This month, on what would have been my mom’s 90th birthday, I spent some time looking over an assortment of things I brought home after her memorial service last year. In among the stack of pictures and cards was a birthday booklet I had sent her on her last birthday. You know, one of those the-world-on-the-day-you-were-born compendiums. Woodrow Wilson was president… “The Human Fly” climbed 30 stories up the side of the Woolworth Building in New York… prohibition went into effect… the Royal Canadian Mounted Police started operations… Adolph Hitler made his first public political speech in Austria… women were first granted the right to vote…
What?!
Only in my mother’s lifetime?
The right to vote seems so basic. Like something that would have come in with the American Revolution. But no. Not for anyone who wasn’t male and white. As my baby mom lay in her cradle, American women dared to do such impertinent things as carry signs demanding the right to vote. They even stood in front of the White House with the signs. And those women paid a price for their audacity. They were grabbed… beaten… arrested… chained… flogged… choked.
A found a list of the
women imprisoned for daring to voice this request, and one was a 19-year-old by the name of Matilda Young (in the picture). My mom was Marjorie Young. I wonder… could Matilda have been related to her? To me? I surely would be proud to claim her!

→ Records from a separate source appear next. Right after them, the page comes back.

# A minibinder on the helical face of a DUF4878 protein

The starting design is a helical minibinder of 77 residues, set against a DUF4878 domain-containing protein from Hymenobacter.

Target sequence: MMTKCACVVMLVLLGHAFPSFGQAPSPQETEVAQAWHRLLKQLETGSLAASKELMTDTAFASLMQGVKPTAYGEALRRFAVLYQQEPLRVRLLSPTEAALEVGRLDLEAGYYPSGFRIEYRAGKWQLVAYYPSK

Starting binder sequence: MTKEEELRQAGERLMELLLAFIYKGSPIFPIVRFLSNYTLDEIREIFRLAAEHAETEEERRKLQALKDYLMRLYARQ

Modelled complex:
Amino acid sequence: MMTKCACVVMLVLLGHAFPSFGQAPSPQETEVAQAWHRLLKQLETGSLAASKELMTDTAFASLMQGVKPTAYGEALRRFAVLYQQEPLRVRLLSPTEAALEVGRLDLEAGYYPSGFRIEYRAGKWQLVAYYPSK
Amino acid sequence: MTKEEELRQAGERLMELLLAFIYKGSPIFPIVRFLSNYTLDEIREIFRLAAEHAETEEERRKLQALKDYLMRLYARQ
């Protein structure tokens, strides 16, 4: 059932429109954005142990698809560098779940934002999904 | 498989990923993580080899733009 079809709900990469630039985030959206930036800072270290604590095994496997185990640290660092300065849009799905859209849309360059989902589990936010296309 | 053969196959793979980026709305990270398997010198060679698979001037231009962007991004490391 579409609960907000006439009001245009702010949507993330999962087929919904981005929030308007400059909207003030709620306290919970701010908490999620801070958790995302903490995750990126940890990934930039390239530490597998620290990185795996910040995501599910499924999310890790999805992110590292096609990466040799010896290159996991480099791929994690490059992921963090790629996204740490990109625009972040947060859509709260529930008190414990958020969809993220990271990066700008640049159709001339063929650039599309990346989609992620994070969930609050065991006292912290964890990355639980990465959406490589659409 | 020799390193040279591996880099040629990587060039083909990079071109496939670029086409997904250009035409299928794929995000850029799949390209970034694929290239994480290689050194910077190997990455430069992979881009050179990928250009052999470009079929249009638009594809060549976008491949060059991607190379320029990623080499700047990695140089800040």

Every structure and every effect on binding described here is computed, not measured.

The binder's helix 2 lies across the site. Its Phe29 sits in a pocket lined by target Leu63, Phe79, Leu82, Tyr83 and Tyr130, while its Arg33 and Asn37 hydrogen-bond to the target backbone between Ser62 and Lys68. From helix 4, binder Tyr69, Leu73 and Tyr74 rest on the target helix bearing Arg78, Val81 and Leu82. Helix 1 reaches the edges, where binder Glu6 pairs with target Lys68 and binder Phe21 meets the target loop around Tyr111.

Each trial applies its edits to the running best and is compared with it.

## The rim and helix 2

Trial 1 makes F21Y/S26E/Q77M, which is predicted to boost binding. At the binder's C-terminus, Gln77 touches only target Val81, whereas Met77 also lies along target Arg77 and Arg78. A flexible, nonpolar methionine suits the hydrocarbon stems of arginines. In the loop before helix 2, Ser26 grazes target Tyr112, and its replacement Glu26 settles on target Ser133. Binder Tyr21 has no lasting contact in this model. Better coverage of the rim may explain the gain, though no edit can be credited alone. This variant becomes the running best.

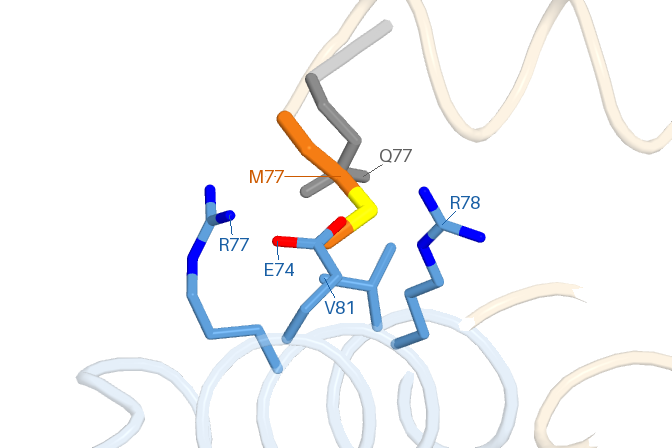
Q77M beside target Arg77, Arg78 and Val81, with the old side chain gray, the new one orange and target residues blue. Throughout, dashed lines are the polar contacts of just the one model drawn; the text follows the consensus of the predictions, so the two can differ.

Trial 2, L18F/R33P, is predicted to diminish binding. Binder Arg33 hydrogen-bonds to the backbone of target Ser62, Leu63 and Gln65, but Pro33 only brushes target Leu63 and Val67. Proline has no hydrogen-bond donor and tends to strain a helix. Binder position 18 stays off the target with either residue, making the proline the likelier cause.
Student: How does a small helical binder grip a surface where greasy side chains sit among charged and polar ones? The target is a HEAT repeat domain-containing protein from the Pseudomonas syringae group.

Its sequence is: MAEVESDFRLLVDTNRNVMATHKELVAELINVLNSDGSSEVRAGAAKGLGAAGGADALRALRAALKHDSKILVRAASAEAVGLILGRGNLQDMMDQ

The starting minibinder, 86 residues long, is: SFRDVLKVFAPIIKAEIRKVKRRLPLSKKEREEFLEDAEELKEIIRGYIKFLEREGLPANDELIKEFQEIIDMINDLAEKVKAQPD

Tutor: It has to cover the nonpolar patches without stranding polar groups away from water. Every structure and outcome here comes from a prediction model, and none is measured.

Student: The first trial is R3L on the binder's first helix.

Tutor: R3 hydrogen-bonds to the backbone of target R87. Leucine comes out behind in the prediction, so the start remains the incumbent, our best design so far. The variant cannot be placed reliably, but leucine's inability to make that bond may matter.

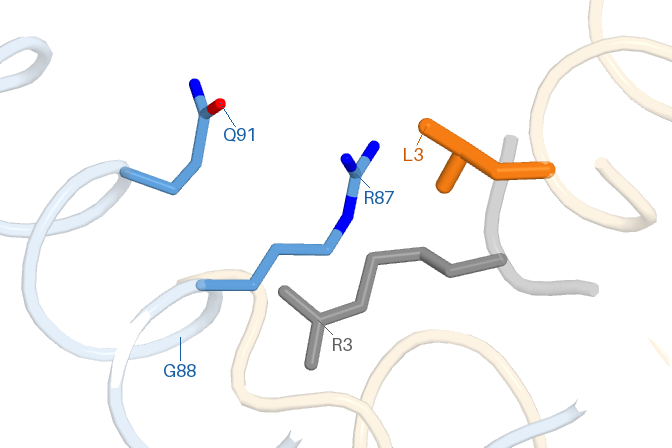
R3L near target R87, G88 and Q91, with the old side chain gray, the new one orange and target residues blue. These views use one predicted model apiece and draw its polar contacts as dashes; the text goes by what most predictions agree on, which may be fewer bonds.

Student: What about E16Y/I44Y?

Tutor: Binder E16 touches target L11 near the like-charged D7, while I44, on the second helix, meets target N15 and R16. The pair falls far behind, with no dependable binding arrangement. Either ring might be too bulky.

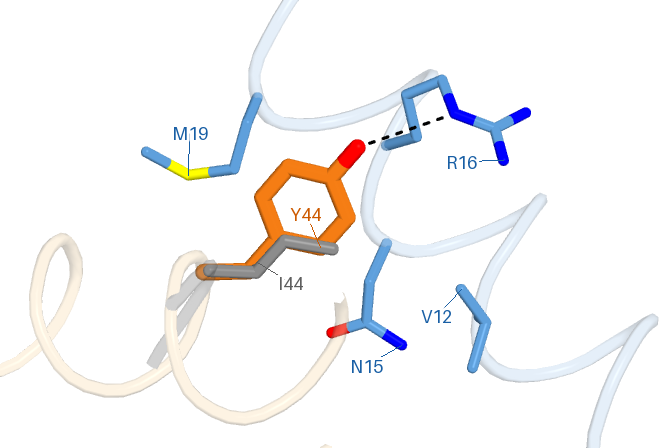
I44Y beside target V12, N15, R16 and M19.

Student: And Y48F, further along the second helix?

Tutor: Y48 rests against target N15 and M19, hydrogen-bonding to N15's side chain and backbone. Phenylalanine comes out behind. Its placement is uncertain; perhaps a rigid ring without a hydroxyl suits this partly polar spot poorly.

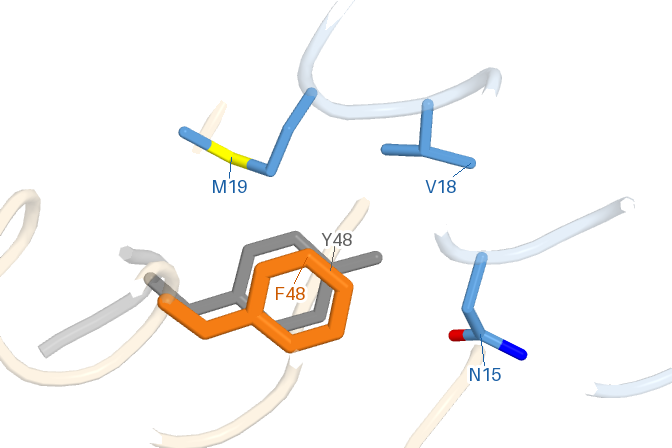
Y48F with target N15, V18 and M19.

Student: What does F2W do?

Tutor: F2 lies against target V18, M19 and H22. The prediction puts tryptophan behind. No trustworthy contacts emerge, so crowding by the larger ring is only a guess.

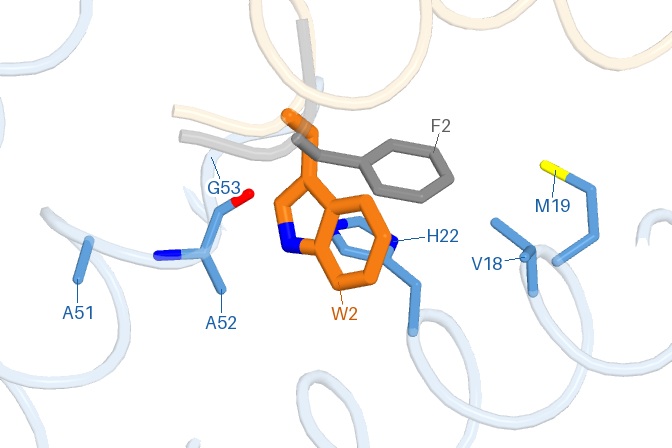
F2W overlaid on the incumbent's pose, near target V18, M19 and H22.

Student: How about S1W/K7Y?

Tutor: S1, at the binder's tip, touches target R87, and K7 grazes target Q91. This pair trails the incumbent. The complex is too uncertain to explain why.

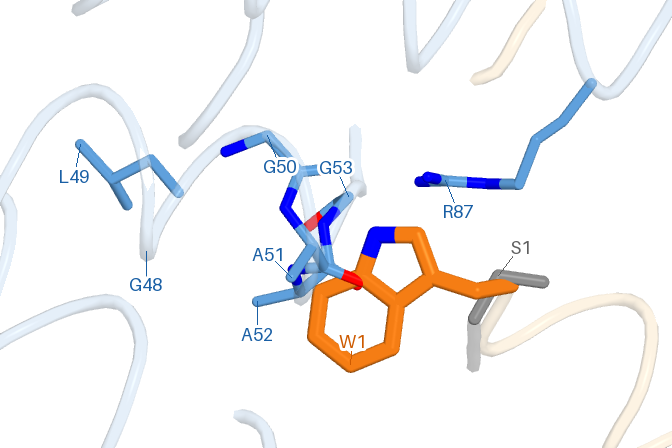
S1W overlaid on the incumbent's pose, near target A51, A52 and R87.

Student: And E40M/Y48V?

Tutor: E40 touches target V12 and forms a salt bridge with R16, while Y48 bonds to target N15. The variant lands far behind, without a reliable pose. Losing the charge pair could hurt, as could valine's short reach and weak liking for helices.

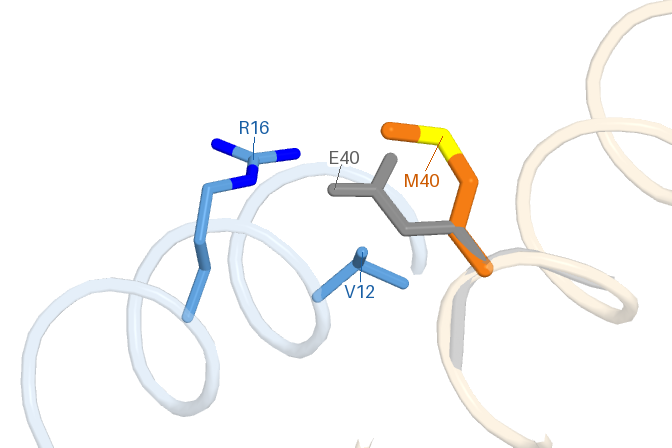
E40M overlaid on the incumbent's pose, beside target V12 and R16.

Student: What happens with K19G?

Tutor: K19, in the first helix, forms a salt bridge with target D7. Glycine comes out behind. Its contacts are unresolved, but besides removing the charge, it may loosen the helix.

The year of my mother’s birth was the year the 19th Amendment to the Constitution of the United States was passed. It was the year women finally got the right to vote.
In every election, all the years I was growing up, my mom voted. Always. Until the last year of her life. Had my mom lived one more year, she would have voted on her 90th birthday. And she would have had choice words to say about anyone too busy or preoccupied to do the same.
Thank you, ladies. Thank you, Mom.
“If you don’t vote, you have no right to complain about anything that’s done.”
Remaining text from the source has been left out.